Felony Conviction Hasn’t Changed Former CISO’s View Of Cybersecurity Profession

January 2, 2024

Felony Conviction Hasn’t Changed Former CISO’s View Of Cybersecurity Profession

In an interview with TechCrunch, former Uber chief information security officer Joe Sullivan talks about the effect that being found guilty of obstructing an official proceeding and failure to report a felony had on him and his profession.

A jury found Sullivan guilty of concealing a 2016 data breach at Uber that affected 50 million riders and drivers. He was sentenced to three years probation.

Sullivan noted that he kept legal and PR in the loop when the decisions that led to the guilty verdict were made.

“We thought we were going to win the trial,” he says. “We barely put on a defense because my lawyers were like, ‘We don’t need to.’”

Uber paid the hackers $100,000 to not release any stolen data and keep the attack quiet. Sullivan and his security team routed the payment through the company’s bug bounty program. The hack wasn’t publicly disclosed until 2017.
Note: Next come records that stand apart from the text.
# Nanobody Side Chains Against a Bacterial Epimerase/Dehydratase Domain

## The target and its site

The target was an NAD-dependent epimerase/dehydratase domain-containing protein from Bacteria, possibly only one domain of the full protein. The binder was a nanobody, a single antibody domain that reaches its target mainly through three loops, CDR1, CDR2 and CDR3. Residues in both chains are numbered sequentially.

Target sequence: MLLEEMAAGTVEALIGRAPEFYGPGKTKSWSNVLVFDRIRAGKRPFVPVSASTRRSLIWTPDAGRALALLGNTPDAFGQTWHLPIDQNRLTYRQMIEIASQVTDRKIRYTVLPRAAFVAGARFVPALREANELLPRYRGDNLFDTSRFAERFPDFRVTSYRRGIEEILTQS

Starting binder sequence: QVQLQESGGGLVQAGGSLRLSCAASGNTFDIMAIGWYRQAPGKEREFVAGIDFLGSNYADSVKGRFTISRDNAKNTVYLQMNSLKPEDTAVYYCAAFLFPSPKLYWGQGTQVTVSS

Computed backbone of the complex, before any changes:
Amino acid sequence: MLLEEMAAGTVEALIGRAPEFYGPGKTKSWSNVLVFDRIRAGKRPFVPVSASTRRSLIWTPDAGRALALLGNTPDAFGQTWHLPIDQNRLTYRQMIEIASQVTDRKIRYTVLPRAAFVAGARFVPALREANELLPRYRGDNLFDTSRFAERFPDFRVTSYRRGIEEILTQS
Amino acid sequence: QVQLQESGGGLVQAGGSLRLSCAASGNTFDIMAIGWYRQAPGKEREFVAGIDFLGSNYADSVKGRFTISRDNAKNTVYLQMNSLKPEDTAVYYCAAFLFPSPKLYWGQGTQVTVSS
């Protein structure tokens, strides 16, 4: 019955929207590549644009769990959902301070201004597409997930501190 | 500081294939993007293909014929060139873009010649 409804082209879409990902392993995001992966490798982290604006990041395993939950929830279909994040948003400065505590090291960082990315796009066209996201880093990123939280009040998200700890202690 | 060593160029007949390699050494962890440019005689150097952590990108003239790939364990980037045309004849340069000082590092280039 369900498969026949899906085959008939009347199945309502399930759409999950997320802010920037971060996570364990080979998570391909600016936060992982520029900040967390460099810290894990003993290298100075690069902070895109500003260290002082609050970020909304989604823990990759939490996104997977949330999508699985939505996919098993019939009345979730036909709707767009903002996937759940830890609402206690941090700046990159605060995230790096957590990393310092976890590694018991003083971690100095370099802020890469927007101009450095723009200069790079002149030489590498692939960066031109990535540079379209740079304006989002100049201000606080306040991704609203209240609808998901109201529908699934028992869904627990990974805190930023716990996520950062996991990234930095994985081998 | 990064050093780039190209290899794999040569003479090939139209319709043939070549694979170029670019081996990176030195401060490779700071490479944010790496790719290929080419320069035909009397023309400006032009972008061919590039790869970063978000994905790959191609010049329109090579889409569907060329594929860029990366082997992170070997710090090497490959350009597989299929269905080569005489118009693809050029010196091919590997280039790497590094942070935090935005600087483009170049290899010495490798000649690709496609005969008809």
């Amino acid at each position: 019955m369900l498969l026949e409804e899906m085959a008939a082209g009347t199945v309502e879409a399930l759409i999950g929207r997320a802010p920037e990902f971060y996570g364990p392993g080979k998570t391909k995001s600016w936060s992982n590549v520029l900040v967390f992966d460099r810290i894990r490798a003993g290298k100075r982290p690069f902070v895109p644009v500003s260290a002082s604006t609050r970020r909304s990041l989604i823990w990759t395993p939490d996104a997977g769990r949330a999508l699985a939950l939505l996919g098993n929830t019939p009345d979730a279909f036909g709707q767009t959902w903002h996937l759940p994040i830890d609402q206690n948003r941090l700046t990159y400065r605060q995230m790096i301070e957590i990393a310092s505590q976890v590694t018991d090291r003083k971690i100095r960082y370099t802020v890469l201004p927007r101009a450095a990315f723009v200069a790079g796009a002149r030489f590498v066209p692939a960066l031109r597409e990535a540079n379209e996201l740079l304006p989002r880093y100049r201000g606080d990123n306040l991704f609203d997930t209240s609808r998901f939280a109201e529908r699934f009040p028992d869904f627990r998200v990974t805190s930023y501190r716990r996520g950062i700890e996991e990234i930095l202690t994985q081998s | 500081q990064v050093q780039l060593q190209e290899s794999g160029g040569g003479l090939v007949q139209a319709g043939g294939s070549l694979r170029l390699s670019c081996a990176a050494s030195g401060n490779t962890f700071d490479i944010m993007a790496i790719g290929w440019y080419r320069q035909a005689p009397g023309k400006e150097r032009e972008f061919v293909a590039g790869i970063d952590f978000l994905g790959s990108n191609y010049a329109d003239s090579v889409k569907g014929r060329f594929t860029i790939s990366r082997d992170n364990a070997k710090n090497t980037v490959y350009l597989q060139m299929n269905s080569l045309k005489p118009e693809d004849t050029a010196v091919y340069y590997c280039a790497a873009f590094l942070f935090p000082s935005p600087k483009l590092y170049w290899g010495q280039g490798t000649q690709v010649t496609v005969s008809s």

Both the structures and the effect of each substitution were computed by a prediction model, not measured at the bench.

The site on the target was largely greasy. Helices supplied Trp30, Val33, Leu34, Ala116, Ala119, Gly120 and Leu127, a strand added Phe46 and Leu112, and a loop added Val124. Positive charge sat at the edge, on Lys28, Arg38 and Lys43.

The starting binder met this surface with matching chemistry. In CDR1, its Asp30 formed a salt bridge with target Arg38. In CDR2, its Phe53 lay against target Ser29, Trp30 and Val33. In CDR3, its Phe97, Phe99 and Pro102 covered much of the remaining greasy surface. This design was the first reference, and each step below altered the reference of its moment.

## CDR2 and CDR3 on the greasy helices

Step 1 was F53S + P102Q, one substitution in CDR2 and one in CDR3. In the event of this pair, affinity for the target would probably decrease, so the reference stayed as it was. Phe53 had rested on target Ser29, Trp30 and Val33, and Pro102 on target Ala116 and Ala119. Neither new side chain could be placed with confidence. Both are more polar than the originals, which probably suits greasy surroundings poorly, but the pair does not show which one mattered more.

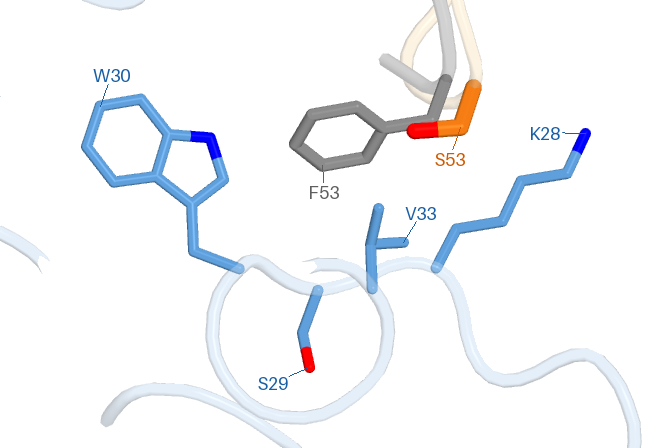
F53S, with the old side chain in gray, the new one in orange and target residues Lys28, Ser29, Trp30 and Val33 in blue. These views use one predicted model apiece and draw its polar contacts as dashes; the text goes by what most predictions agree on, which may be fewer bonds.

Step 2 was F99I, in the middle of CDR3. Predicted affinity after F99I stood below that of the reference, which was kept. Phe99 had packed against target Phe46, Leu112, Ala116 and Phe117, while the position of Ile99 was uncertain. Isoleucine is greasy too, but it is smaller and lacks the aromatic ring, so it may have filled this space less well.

The verdict centered around Uber’s decision not to report the breach to the FTC. The company was mandated to report all breaches after an earlier 2014 hack of its systems exposed the names and driver’s license numbers of 50,000 people.
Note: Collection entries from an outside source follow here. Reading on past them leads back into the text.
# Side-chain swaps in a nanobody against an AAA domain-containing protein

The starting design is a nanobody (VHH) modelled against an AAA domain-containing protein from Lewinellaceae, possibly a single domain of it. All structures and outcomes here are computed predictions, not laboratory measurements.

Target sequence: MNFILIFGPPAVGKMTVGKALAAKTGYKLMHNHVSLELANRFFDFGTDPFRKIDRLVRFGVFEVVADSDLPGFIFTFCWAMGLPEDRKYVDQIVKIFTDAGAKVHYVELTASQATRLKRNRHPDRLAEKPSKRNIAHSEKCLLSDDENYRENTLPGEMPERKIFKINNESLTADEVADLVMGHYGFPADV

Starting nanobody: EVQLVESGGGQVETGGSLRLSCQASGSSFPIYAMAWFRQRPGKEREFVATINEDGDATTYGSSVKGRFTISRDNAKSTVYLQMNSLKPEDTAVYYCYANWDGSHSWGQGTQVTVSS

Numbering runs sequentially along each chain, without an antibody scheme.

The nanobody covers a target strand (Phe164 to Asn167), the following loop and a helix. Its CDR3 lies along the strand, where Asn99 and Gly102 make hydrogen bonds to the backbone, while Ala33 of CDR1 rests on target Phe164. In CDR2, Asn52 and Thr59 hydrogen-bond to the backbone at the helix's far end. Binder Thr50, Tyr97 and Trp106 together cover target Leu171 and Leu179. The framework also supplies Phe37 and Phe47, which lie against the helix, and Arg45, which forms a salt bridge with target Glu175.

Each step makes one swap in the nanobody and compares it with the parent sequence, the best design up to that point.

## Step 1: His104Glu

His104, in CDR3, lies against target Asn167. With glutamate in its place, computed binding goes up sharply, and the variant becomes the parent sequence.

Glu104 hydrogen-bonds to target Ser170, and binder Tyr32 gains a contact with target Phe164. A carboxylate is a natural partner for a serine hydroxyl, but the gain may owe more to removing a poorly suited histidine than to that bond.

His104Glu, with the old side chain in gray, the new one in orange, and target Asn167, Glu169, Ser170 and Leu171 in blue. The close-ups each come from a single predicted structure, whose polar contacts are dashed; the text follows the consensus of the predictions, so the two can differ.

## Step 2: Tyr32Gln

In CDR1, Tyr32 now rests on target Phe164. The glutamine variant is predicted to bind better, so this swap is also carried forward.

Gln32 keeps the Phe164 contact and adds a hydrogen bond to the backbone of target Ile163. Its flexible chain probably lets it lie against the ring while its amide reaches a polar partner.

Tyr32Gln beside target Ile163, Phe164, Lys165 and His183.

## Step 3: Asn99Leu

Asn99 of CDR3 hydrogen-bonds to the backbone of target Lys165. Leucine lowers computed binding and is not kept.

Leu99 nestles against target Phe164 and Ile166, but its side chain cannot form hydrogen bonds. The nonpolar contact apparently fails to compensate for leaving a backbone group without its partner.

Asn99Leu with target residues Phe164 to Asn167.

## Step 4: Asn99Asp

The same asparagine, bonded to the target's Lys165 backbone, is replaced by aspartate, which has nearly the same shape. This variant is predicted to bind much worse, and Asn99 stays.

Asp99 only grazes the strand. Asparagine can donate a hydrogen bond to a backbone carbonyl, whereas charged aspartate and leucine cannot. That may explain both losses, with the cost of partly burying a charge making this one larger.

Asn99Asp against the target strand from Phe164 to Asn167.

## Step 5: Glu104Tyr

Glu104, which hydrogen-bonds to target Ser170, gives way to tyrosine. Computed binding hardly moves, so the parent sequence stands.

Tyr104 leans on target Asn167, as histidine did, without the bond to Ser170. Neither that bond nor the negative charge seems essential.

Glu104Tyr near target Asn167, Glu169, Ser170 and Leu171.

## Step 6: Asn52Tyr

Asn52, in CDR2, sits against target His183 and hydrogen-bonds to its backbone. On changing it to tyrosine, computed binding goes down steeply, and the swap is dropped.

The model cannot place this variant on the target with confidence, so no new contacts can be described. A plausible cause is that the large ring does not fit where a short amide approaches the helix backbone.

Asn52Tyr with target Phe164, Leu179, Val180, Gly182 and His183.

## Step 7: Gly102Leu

Before taking the Uber job, Sullivan was a DOJ prosecutor. He specialized in hacking and IP issues and worked on the prosecution of a hacker who breached NASA’s Jet Propulsion Laboratory, the first prosecution under the Digital Millennium Copyright Act.
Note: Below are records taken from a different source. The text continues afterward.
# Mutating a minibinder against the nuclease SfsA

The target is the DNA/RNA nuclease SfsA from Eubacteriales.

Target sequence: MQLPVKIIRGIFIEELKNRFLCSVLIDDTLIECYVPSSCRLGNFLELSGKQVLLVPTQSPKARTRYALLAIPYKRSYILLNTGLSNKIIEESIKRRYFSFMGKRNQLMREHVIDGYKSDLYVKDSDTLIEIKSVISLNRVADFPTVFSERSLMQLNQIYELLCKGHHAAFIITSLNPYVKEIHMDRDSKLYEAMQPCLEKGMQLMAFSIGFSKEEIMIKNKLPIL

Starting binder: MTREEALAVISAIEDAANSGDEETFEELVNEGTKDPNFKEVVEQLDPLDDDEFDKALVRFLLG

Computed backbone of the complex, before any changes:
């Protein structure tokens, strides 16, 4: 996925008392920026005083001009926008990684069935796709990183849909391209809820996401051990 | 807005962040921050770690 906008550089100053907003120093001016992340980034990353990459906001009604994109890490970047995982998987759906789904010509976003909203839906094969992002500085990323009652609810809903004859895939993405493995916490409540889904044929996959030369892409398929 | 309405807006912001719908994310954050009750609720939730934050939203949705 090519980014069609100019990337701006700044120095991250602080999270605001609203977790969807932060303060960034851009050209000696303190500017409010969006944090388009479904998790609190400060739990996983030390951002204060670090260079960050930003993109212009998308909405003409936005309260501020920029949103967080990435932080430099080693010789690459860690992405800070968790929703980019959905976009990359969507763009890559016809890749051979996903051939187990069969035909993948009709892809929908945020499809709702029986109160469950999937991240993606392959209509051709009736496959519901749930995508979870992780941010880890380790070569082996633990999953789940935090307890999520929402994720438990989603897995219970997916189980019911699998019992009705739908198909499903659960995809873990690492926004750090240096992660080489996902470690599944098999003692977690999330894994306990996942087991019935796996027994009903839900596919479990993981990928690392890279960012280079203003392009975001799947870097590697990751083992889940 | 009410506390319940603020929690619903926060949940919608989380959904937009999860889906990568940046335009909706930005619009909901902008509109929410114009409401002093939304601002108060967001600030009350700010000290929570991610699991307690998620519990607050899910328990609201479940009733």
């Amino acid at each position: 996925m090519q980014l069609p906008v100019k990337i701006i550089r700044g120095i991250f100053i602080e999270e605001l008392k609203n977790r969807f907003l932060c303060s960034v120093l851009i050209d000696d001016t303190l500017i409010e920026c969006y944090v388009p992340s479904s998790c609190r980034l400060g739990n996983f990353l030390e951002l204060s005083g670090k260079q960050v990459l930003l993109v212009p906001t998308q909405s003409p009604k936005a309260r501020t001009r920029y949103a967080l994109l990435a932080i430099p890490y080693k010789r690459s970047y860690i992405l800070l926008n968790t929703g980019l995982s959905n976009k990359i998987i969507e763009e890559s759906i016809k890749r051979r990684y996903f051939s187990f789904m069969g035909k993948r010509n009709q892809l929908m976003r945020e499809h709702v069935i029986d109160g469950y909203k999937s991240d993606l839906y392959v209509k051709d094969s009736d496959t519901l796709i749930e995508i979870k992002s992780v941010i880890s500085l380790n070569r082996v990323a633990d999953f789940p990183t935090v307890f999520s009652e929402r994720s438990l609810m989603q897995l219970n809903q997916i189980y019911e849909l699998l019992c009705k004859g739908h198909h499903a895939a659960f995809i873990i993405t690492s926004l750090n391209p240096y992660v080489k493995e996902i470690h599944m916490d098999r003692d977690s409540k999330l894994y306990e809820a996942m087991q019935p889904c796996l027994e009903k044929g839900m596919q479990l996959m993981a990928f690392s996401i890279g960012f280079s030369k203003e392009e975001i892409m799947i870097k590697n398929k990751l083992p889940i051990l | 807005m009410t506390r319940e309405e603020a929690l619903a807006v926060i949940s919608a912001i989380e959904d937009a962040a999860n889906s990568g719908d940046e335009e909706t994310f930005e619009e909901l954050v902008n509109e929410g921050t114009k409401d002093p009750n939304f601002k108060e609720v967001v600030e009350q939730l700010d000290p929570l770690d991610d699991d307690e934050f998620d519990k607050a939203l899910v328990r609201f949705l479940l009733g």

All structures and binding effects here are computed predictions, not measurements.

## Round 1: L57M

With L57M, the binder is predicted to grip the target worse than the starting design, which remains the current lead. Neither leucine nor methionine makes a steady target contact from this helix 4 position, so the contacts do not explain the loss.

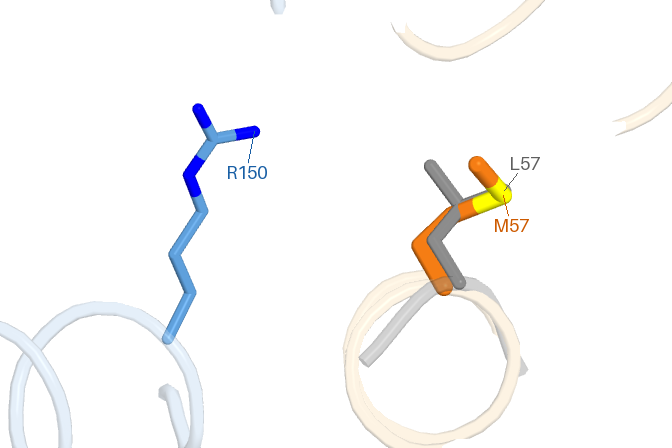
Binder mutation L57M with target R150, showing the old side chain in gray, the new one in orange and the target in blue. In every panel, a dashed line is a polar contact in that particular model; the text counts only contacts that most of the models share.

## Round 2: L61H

In Sullivan’s opinion, a public-private sector collaboration, along with strong regulation, is the only way to fix the “broken” cybersecurity industry.

He says his decision to speak out was made because the fear his case engendered in the cybersecurity community has lasted long beyond his conviction.

“What I tell the security executives right now is that they shouldn’t run away from the job. They should run towards it,” he says.